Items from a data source
*-*-*

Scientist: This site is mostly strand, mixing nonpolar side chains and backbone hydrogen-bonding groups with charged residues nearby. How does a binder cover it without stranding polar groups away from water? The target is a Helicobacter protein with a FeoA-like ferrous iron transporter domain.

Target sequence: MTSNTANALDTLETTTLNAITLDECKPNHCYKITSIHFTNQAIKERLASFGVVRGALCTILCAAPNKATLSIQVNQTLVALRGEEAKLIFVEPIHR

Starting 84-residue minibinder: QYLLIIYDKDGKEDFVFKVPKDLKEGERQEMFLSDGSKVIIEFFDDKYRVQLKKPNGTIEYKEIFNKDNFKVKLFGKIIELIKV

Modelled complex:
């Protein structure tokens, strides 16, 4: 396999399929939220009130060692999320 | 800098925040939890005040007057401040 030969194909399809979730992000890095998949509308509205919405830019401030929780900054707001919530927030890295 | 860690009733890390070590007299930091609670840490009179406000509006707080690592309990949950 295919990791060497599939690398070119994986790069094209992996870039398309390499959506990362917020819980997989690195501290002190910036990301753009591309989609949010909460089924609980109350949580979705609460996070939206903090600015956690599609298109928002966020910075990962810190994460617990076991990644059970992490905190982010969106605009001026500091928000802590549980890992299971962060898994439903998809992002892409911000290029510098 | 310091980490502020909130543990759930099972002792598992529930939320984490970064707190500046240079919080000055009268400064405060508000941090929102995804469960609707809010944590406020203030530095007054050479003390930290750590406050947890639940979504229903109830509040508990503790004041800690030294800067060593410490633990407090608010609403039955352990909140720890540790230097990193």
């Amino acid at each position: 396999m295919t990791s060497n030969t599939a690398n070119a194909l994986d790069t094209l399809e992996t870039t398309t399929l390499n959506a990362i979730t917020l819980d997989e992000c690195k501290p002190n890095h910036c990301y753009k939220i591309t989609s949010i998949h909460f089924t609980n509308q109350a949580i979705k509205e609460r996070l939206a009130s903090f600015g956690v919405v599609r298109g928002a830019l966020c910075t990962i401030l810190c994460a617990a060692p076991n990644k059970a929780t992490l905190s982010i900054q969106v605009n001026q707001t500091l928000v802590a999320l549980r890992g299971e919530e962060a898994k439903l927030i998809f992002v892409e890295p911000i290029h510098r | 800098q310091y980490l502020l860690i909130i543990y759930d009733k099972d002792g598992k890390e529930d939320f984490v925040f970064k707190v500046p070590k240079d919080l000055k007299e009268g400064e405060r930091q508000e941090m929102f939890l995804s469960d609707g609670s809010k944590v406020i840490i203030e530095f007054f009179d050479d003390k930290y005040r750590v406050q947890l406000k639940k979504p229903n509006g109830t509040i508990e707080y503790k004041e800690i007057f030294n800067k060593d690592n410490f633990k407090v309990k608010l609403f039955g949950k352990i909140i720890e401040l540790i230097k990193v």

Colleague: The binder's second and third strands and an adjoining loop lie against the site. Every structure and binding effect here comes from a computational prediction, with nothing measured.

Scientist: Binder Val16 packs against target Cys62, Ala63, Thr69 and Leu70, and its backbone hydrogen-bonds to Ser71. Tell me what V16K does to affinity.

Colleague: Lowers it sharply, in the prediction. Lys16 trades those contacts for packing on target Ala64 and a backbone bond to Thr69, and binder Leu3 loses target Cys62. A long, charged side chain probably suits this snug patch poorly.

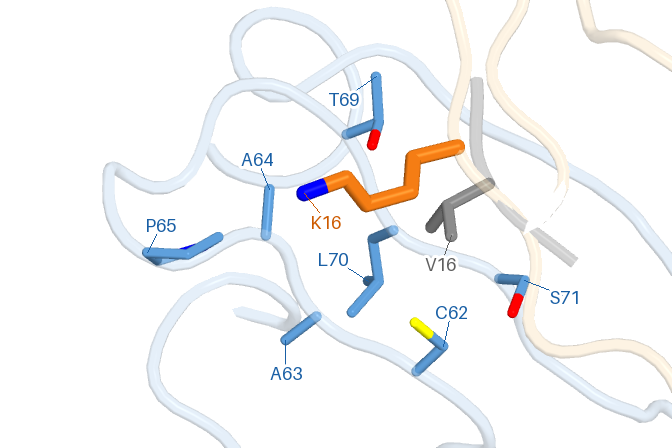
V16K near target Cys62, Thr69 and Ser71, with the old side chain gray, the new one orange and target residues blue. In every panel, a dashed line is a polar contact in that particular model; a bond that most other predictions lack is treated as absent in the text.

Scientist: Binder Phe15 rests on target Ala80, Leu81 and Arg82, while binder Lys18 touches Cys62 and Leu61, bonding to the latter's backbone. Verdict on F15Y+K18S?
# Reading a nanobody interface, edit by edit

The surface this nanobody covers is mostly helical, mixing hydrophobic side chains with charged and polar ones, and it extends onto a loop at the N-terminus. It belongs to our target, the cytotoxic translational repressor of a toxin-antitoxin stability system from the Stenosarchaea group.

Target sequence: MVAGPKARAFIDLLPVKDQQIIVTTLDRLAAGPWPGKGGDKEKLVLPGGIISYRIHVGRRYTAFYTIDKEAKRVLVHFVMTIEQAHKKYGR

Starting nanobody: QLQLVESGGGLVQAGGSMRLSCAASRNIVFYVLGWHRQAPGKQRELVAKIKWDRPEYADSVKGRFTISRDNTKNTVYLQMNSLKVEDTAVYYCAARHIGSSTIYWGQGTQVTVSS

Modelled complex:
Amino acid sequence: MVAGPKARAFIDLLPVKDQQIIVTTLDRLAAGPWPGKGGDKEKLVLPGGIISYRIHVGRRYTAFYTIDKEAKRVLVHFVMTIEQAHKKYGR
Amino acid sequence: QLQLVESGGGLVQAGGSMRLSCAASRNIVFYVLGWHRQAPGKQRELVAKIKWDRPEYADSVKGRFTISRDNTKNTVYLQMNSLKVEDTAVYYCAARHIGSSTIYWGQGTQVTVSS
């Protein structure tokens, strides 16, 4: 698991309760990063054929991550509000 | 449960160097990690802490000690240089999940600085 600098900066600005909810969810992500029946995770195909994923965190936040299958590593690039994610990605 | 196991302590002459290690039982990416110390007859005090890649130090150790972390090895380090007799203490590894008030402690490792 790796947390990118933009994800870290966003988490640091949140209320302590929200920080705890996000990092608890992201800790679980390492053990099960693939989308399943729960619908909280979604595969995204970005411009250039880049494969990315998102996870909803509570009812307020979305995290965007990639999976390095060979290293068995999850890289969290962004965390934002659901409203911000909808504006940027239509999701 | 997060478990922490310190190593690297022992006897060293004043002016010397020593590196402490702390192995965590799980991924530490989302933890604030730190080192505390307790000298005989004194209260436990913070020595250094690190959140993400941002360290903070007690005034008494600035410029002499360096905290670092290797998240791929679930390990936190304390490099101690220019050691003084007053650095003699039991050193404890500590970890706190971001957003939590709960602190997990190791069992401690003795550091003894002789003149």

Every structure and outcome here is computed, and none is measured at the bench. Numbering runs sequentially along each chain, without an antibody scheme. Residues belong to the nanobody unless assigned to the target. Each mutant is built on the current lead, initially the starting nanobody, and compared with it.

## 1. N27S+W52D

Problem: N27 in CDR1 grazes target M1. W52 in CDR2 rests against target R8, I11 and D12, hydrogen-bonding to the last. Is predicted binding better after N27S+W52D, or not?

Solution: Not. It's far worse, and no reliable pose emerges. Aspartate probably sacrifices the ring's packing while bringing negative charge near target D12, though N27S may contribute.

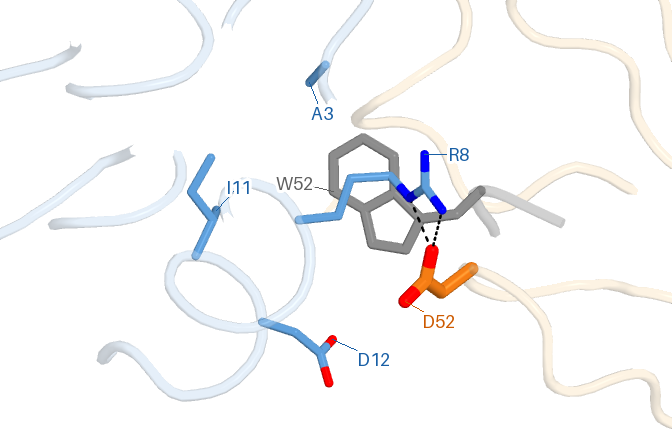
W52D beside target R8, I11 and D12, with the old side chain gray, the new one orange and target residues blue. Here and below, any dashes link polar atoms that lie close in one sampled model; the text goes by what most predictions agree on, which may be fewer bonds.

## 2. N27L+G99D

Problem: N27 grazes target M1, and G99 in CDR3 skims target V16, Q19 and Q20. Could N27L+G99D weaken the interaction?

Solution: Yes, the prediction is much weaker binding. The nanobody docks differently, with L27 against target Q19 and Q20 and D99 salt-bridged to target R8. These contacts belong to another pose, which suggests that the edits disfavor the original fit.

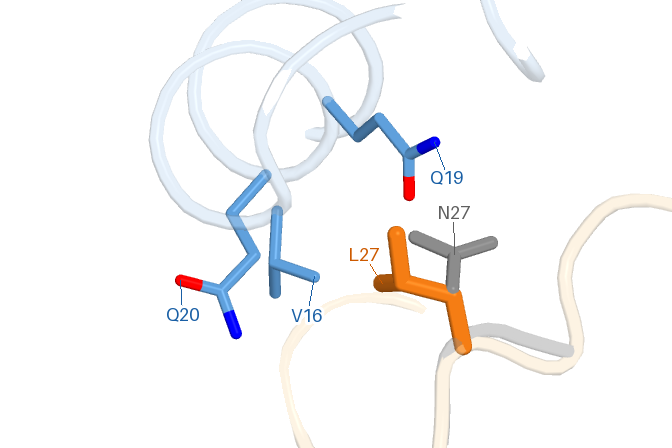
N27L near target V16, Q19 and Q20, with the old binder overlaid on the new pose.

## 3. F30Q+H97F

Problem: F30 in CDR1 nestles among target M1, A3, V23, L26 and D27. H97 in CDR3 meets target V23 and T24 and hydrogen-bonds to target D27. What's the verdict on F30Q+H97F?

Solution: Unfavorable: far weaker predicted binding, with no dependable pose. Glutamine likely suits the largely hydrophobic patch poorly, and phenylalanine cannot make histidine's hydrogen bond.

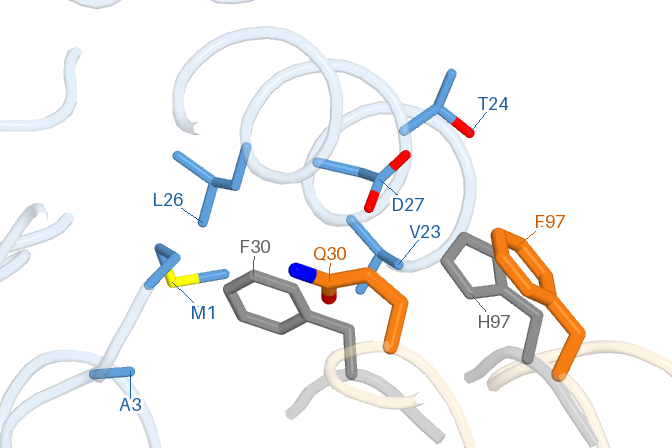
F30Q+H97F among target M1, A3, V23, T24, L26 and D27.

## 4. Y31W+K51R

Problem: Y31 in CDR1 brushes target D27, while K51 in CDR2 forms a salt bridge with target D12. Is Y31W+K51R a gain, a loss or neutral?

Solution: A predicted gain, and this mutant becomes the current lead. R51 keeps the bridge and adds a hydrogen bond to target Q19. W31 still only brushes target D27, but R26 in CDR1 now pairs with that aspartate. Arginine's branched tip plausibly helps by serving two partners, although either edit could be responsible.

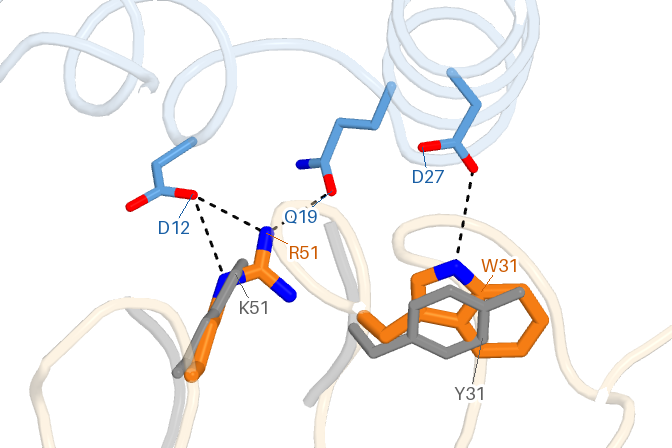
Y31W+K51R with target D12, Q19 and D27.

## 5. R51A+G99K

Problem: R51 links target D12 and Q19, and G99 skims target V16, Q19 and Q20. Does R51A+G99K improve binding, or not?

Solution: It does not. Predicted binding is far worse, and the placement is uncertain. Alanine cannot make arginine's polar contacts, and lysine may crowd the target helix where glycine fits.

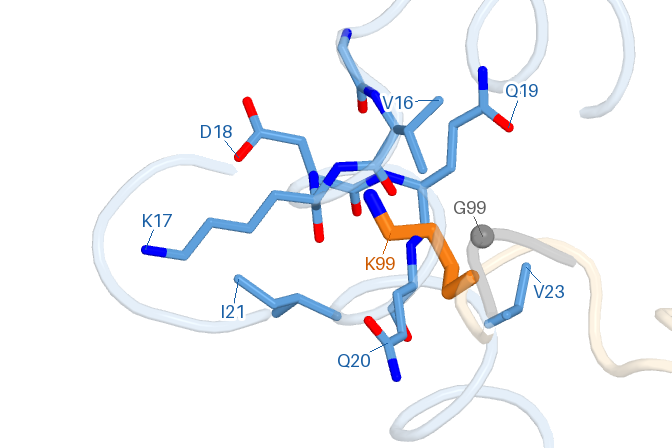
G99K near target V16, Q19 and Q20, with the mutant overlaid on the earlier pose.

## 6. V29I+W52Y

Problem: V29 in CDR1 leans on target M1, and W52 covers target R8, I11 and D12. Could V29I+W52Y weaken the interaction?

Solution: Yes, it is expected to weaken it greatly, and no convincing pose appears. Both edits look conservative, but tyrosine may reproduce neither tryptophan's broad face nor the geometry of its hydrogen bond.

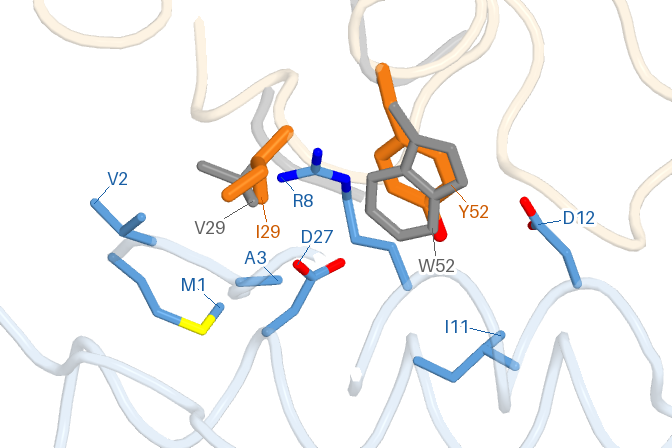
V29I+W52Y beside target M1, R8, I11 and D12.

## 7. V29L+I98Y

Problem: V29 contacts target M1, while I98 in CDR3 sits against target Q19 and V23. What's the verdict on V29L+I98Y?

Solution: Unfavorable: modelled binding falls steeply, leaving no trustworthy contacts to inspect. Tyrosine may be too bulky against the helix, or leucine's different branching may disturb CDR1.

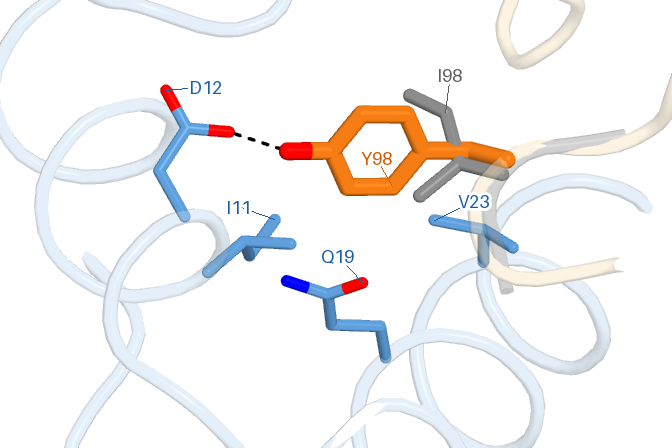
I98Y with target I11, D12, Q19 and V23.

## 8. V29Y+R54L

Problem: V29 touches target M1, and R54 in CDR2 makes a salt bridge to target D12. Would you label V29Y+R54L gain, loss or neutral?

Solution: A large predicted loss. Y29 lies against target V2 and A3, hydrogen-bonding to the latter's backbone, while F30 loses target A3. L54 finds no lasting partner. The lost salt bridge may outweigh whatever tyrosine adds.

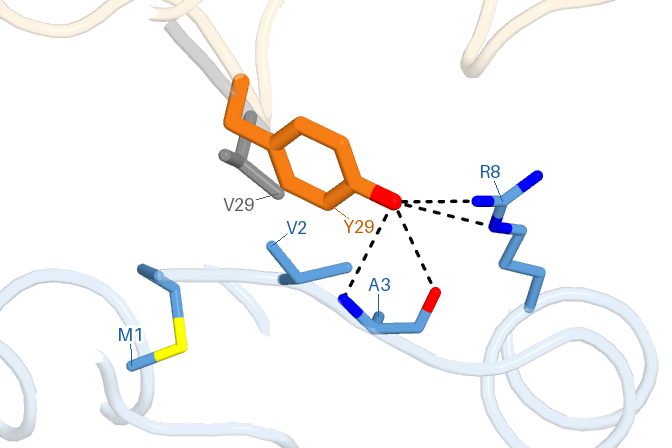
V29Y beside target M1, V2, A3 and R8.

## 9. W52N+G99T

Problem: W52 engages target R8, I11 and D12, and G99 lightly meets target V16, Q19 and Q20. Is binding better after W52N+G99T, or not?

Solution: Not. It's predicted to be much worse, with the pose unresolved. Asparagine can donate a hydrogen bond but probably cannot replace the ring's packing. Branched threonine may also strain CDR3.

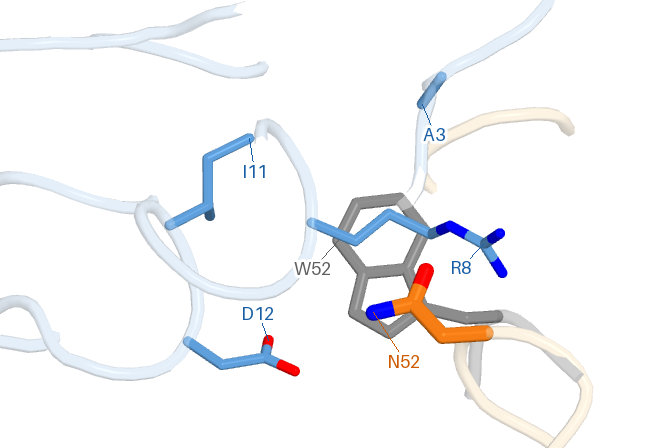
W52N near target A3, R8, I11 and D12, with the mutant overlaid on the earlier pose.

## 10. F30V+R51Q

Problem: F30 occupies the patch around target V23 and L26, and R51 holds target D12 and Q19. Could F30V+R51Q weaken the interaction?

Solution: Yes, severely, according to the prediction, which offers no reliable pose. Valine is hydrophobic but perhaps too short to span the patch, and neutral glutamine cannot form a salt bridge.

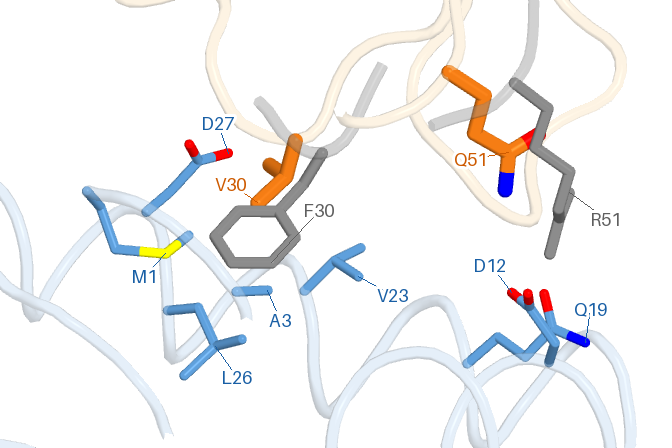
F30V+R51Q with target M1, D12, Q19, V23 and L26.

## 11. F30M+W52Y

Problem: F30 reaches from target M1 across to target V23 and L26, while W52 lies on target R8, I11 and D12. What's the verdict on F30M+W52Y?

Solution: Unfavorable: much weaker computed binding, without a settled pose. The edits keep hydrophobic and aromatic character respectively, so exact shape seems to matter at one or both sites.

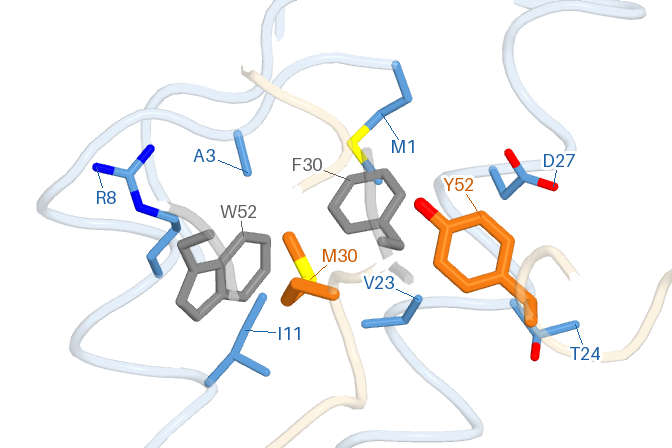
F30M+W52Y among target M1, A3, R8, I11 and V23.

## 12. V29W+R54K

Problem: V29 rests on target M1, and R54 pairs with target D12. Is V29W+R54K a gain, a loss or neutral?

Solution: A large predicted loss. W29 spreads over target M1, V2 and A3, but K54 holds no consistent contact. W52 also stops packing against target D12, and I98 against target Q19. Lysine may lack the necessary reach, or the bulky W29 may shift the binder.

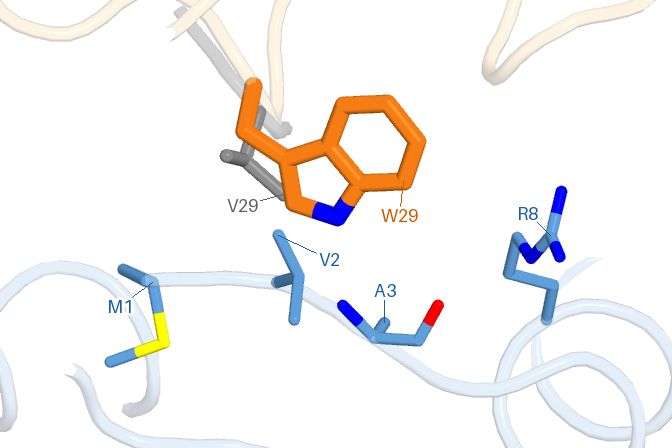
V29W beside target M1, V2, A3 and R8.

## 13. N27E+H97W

*-*-*

* [What this task involves] Out of the records above, return only the lines from the one with "Problem: N27 grazes" through the one with "Problem: F30 in", exactly, and none of the pictures.

* [Response to this task]
Problem: N27 grazes target M1, and G99 in CDR3 skims target V16, Q19 and Q20. Could N27L+G99D weaken the interaction?

Solution: Yes, the prediction is much weaker binding. The nanobody docks differently, with L27 against target Q19 and Q20 and D99 salt-bridged to target R8. These contacts belong to another pose, which suggests that the edits disfavor the original fit.

N27L near target V16, Q19 and Q20, with the old binder overlaid on the new pose.

## 3. F30Q+H97F

Problem: F30 in CDR1 nestles among target M1, A3, V23, L26 and D27. H97 in CDR3 meets target V23 and T24 and hydrogen-bonds to target D27. What's the verdict on F30Q+H97F?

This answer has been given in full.